Требования жизни, которые она считала уничтоженными со смертью отца, вдруг с новой, еще неизвестной силой возникли перед княжной Марьей и охватили ее. Взволнованная, красная, она ходила по комнате, требуя к себе то Алпатыча, то Михаила Ивановича, то Тихона, то Дрона. Дуняша, няня и все девушки ничего не могли сказать о том, в какой мере справедливо было то, что объявила m lle Bourienne. Алпатыча не было дома: он уехал к начальству. Призванный Михаил Иваныч, архитектор, явившийся к княжне Марье с заспанными глазами, ничего не мог сказать ей. Он точно с той же улыбкой согласия, с которой он привык в продолжение пятнадцати лет отвечать, не выражая своего мнения, на обращения старого князя, отвечал на вопросы княжны Марьи, так что ничего определенного нельзя было вывести из его ответов. Призванный старый камердинер Тихон, с опавшим и осунувшимся лицом, носившим на себе отпечаток неизлечимого горя, отвечал «слушаю с» на все вопросы княжны Марьи и едва удерживался от рыданий, глядя на нее.

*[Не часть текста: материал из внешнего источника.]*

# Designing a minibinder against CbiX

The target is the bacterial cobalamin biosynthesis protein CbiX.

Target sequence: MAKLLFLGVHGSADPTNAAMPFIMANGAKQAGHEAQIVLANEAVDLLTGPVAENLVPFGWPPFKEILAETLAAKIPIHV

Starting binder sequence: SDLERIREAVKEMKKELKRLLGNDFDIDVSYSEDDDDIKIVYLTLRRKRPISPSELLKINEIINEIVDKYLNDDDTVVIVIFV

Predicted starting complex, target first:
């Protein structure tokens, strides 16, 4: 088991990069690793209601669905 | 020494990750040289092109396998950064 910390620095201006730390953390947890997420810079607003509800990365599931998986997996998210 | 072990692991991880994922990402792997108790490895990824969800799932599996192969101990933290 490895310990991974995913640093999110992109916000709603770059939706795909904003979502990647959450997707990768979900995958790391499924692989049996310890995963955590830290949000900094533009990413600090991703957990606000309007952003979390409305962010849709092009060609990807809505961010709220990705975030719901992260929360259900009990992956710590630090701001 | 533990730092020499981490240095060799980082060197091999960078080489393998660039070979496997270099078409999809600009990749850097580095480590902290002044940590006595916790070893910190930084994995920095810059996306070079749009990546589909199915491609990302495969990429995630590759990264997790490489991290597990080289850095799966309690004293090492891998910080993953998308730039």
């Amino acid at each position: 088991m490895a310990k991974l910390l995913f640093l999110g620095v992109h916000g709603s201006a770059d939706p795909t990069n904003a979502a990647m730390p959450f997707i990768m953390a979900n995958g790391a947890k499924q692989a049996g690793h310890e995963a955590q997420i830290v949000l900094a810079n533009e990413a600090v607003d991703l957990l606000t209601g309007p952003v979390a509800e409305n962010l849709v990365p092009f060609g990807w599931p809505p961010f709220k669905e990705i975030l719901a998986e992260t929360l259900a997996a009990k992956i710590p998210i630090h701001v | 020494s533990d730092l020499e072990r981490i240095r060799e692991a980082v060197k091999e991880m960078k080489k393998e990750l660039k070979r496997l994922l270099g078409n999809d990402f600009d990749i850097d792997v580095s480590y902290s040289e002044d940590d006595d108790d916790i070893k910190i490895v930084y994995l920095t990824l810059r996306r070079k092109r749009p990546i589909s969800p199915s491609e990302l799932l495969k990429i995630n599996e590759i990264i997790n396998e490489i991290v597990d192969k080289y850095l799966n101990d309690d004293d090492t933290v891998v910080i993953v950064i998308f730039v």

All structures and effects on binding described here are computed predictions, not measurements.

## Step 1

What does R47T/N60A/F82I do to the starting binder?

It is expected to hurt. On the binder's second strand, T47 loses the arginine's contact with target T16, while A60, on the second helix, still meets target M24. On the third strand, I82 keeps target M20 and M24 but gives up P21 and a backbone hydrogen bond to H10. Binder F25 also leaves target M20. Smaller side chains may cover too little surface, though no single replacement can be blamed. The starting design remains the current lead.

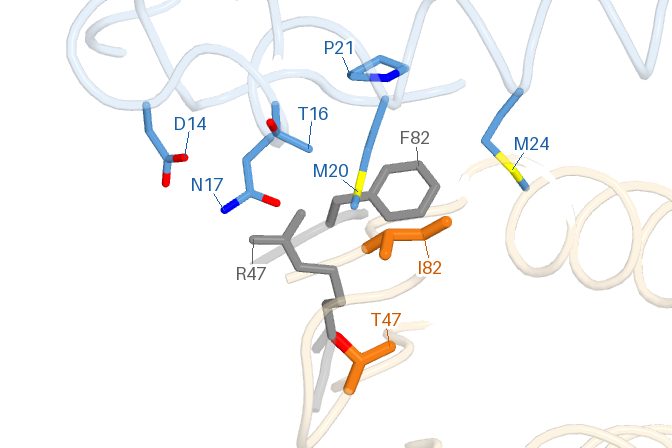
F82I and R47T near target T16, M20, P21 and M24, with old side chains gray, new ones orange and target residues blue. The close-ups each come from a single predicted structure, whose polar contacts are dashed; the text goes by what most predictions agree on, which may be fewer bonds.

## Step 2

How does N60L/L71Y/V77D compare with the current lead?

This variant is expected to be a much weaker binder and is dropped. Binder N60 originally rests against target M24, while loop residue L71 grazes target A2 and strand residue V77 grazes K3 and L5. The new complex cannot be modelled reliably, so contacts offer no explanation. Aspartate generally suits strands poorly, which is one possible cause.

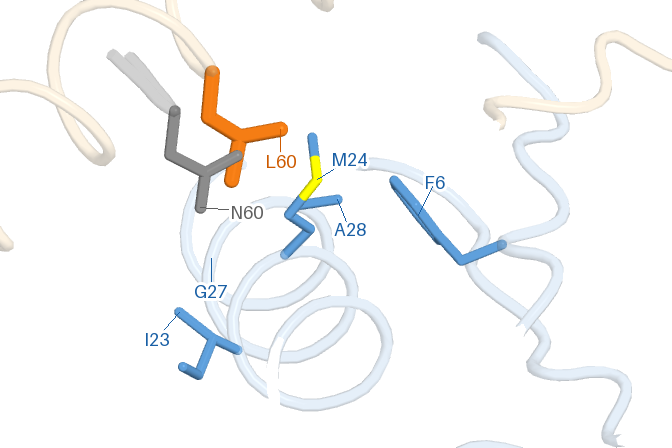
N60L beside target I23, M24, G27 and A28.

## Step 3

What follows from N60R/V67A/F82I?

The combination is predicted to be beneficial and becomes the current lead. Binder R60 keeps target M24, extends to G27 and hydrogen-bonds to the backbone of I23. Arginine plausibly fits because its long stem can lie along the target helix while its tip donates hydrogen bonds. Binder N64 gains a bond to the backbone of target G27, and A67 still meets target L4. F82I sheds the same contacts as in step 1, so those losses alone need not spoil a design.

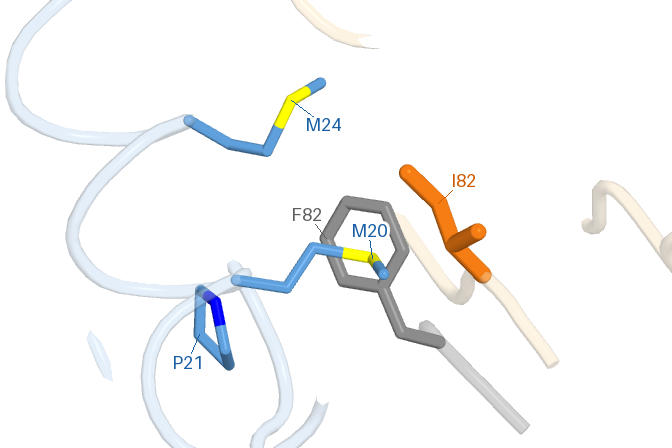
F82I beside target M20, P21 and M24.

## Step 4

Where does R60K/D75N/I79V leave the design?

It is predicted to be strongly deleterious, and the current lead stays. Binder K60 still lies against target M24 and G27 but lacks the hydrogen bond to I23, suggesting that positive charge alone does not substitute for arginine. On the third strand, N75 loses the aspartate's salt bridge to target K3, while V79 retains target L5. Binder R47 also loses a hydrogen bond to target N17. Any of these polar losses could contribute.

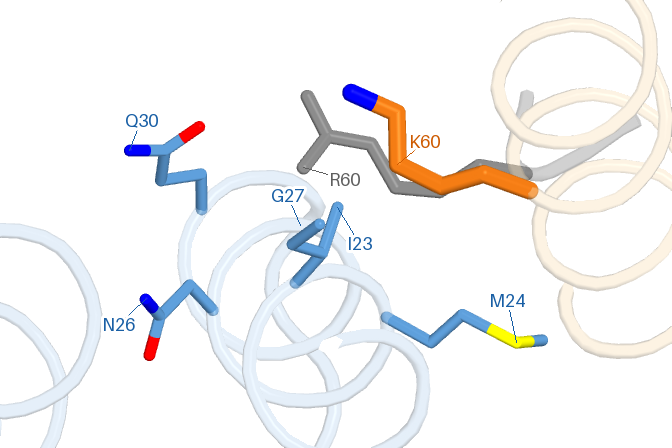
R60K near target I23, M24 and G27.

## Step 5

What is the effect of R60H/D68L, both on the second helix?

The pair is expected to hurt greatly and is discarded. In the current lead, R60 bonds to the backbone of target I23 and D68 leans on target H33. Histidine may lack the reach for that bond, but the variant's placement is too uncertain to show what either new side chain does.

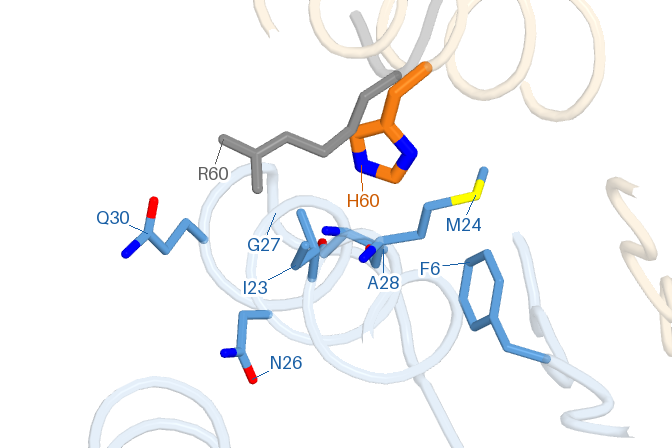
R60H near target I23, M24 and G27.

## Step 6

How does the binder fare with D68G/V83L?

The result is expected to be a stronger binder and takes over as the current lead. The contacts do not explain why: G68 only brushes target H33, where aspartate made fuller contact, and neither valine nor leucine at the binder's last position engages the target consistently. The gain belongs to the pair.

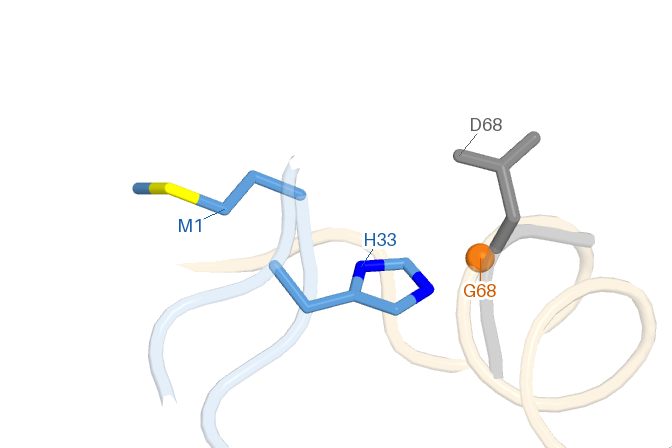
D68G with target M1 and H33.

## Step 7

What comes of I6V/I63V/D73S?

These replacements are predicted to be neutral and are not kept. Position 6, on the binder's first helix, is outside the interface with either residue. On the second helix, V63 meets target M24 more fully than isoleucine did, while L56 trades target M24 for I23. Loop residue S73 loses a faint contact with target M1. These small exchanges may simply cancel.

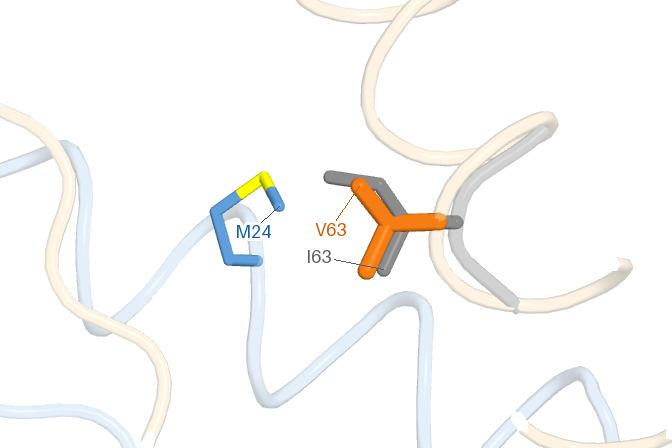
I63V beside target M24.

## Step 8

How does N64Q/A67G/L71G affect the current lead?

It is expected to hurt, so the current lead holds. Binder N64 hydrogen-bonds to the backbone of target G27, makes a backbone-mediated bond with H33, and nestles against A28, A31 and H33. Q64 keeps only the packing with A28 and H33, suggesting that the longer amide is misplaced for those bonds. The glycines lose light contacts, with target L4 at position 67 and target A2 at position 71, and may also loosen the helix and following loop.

Наконец вошел в комнату староста Дрон и, низко поклонившись княжне, остановился у притолоки.
Княжна Марья прошлась по комнате и остановилась против него.
– Дронушка, – сказала княжна Марья, видевшая в нем несомненного друга, того самого Дронушку, который из своей ежегодной поездки на ярмарку в Вязьму привозил ей всякий раз и с улыбкой подавал свой особенный пряник. – Дронушка, теперь, после нашего несчастия, – начала она и замолчала, не в силах говорить дальше.
– Все под богом ходим, – со вздохом сказал он. Они помолчали.
– Дронушка, Алпатыч куда то уехал, мне не к кому обратиться. Правду ли мне говорят, что мне и уехать нельзя?
– Отчего же тебе не ехать, ваше сиятельство, ехать можно, – сказал Дрон.